1. De praktijk, die later opgepoetst werd tot wetenschappelijke theorie, komt neer op een sociaal leven zonder positieve goddelijke wet die de brutale mechanismen richting geeft, regelt en afzwakt, en zonder politiek gezag dat de persoonlijke belangen onderwerpt aan de voornaamste noodwendigheden van het gemeenschappelijk welzijn en zo een zeker evenwicht in stand houdt en een onmisbare stabiliteit, een hogere rechtsmacht. De materiële sociale macht, en vooral de financiële, ontwikkelt dan zonder enige hindernis al haar effecten. De zoektocht naar de grootste winst en het grootste rendement, de overheersing van de markt, het binnenrijven van de goederen en, via die weg, de verwerving van macht en eer, tot het afkopen van de gewetens toe, halen het op elke andere overweging.
Zo ziet de materialistische beschaving eruit. Of beter gezegd: zo luidt de overwinning op de christelijke beschaving van de aloude Talmoedische opvatting van het bestaan, die de grondslag geworden is van de Angelsaksische, calvinistische en puriteinse samenleving: de rijkdom als teken van zegening!
2. Een dergelijke theorie over het leven in gemeenschap zou op zich reeds onmenselijk zijn. Miljoenen, miljarden mensen, vrijgevochten van elke dwang en vrijgesteld van elke morele beperking, oproepen om hun leven te organiseren en te leiden zoals zij dat zelf zien, enkel en alleen geleid door hun onmiddellijk materieel belang: het vormt het meest dwaze manifest van een sociale revolutie! Een dergelijke waanzinnige hang naar economische vrijheid houdt een radicale ontkenning in van alle natuurlijke factoren van ecologisch evenwicht. Het gevolg is dat de mensen wolven worden voor elkaar... Elke voorzichtigheid op het vlak van familie, gemeenschap, corporatie wordt gebannen uit de individuele betrekkingen, net als elke politieke orde en elke mystiek van broederlijke naastenliefde.

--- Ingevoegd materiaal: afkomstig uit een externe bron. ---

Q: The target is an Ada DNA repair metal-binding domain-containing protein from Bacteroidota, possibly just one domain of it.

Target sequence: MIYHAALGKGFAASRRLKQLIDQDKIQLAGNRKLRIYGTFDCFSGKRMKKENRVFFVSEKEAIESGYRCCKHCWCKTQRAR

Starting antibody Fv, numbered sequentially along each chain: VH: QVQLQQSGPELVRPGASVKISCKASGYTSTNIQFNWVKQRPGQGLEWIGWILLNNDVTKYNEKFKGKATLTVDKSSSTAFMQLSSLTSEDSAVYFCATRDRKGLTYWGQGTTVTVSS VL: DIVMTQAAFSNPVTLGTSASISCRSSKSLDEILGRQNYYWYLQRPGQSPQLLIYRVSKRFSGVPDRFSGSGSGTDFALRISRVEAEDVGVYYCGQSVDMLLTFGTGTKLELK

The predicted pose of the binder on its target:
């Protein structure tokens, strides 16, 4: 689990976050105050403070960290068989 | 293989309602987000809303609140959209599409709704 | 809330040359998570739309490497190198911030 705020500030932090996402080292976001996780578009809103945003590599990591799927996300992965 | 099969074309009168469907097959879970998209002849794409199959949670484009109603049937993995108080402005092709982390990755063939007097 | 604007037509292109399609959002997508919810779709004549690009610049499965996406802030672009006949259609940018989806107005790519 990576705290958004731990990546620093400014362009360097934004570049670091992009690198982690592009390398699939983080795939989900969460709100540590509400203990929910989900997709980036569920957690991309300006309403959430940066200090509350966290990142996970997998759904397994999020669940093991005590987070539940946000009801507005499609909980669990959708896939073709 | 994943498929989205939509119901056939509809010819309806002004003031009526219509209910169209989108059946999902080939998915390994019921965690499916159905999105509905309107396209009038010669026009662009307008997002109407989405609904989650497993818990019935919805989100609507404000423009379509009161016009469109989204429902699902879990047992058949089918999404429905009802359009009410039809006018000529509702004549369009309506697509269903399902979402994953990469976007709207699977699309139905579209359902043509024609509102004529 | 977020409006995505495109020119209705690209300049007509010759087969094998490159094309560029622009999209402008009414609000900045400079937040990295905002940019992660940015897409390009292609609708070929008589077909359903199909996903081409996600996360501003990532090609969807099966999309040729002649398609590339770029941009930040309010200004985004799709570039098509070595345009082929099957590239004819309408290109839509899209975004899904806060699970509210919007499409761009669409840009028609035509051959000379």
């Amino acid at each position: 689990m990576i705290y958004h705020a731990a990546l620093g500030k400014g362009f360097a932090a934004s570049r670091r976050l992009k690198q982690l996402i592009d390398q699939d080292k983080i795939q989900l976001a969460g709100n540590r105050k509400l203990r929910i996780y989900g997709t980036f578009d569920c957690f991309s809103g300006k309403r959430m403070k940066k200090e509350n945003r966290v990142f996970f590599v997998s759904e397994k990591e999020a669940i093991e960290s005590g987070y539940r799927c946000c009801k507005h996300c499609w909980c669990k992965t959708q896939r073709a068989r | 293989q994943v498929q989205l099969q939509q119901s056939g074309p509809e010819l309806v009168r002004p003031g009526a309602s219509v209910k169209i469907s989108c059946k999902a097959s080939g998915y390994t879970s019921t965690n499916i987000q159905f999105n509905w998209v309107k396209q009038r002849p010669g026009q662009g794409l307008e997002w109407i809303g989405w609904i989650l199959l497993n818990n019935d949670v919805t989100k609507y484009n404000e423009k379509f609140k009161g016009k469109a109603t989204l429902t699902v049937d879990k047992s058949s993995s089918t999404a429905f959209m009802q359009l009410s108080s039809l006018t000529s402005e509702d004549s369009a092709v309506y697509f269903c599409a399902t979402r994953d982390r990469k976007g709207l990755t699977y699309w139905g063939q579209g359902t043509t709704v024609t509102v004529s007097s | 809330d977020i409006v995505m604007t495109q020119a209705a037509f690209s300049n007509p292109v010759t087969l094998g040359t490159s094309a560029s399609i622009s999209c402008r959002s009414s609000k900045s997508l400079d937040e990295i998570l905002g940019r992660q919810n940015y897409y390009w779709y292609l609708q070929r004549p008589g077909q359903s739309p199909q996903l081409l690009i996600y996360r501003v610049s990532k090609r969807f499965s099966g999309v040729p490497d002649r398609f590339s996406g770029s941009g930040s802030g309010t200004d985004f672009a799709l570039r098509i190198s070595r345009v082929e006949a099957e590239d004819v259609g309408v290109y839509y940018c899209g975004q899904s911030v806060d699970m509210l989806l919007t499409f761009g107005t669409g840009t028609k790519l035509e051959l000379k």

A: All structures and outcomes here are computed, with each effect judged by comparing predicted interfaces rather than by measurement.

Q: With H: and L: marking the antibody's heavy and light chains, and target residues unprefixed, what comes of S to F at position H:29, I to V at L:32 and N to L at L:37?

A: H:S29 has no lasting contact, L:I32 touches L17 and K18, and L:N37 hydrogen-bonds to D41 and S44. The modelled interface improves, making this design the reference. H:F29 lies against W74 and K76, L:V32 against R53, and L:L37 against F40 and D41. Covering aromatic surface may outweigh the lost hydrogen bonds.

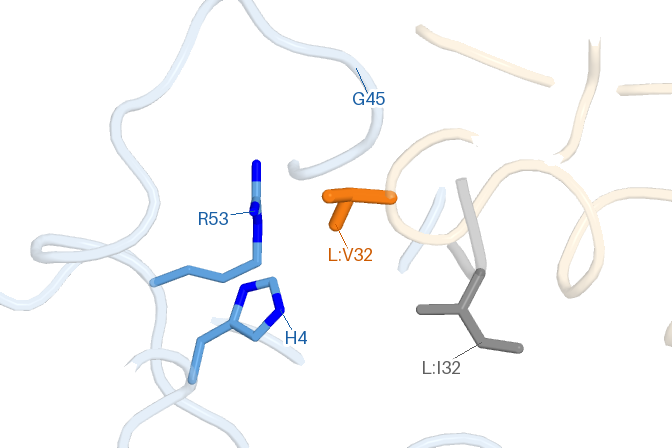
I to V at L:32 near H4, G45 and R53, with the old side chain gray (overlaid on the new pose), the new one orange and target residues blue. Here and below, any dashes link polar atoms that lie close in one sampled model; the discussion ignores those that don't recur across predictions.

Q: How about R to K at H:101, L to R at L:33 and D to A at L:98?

3. De realiteit van dit liberalisme is nog monsterachtiger. Want buiten en boven de miljarden individuen die door het Systeem bevrijd zijn van elke wet, of veeleer beroofd van elke bescherming, komt een nog veel machtiger bezittende klasse tot stand. Het Systeem laat toe dat deze klasse zich steeds meer verrijkt, de economie beheerst en zichzelf consolideert in dynastieën, coalities en multinationals. Zij alleen haalt profijt uit de sociale kaders, uit de ecologische voorzichtigheid en kracht die ze voor zichzelf houdt, maar weigert ze aan de anderen, in het bijzonder aan de armen, om enkel haar eigen voorspoed te garanderen. Want dat is het verborgen kwaad van het liberaal kapitalistisch systeem.
Deze voorzichtigheid van een kaste wordt in stand gehouden binnen een theorie en een klimaat van algehele onvoorzichtigheid. Maar deze dynastieke familiale ecologie, waarvan de sterkte ligt in de algemene ontbinding van de maatschappij, leidt er uiteindelijk toe dat ze zelf wordt aangetast door de anarchie die ze predikt. De plutocratie, die de maatschappij systematisch ontbonden heeft, vindt precies daarin haar eigen ondergang.